Revenue in the first six months increased 72.72%, compared to the first half of 2022, according to the stock filing.

“If you look at BYD numbers, clearly the top line growth has been very strong, but we are even more impressed by its margins. BYD’s gross margin in the first half was 18%. That’s Tesla’s gross margin,” according to Jiong Shao, Barclays’ China technology analyst, told CNBC.

China’s top-selling car brand posted its best-ever quarterly sales results. Sales of passenger new energy vehicles in the second quarter were 700,244 units, up about 98% year-on-year, according to the company.

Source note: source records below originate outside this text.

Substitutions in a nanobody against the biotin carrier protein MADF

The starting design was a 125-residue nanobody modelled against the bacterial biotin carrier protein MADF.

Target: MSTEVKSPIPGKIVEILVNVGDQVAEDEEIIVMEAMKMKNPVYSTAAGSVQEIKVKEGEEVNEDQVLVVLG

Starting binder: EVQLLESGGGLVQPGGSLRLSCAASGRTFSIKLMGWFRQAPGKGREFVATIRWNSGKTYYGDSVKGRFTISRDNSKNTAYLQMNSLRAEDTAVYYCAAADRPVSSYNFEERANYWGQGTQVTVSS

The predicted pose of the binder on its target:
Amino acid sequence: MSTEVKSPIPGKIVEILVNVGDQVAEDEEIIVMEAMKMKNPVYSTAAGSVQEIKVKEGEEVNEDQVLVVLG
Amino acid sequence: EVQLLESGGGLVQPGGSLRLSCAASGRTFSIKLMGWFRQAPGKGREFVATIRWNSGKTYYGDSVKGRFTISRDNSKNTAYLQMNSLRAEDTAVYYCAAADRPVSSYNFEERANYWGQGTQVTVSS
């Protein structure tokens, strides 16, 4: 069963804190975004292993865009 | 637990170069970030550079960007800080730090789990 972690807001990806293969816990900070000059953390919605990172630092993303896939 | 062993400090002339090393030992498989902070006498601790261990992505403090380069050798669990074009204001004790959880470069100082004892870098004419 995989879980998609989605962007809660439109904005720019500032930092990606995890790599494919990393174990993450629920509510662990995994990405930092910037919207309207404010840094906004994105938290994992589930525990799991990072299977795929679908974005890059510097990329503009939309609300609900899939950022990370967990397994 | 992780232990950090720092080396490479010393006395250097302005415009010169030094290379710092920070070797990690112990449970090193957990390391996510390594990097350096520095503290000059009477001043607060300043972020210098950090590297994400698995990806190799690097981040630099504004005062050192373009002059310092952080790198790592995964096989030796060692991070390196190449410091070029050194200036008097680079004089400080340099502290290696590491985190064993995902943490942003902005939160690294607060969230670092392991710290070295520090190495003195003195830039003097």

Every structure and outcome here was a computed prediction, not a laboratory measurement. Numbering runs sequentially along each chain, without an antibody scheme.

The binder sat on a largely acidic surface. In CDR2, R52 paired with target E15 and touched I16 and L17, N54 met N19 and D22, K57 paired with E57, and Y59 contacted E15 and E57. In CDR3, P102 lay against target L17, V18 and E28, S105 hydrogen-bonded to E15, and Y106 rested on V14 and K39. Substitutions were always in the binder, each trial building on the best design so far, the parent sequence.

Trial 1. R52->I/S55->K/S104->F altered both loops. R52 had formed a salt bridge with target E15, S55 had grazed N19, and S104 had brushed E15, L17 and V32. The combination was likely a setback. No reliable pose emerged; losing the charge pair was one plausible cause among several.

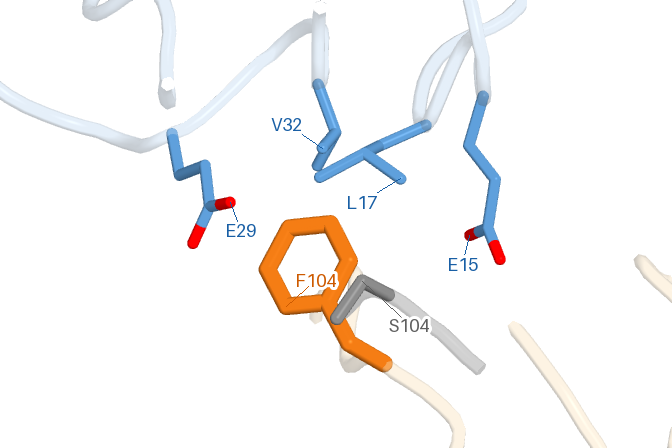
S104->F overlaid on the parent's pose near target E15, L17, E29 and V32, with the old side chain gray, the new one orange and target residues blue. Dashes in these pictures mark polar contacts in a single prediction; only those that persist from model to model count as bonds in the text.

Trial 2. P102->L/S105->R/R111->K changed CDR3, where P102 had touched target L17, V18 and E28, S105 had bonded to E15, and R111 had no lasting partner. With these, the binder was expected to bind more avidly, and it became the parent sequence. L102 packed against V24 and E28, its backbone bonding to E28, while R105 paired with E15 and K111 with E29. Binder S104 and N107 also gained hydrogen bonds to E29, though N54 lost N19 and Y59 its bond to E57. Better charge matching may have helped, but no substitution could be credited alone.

In comparison, U.S. rival Tesla reported deliveries of 466,140 vehicles globally for the second quarter.

China is the largest auto market in the world by sales and production. It is also the largest EV market in the world, and a key driver in the push toward electric cars.

[…]

BYD is under pressure from a price competition among domestic rivals as well as Tesla.

Elon Musk’s EV-maker slashed the prices of its Model S and Model X in August as the company looked to gain market share amid rising competition in China. The additional cuts came the same month that Tesla dropped prices for its Model Y and Model 3.

Earlier this year, BYD and its domestic rivals such as Nio and Xpeng also cut prices.

CNBC says these price cuts come as customers continue to be cautions on spending after a weaker than expected economic recovery in China following strict Covid restrictions being lifted.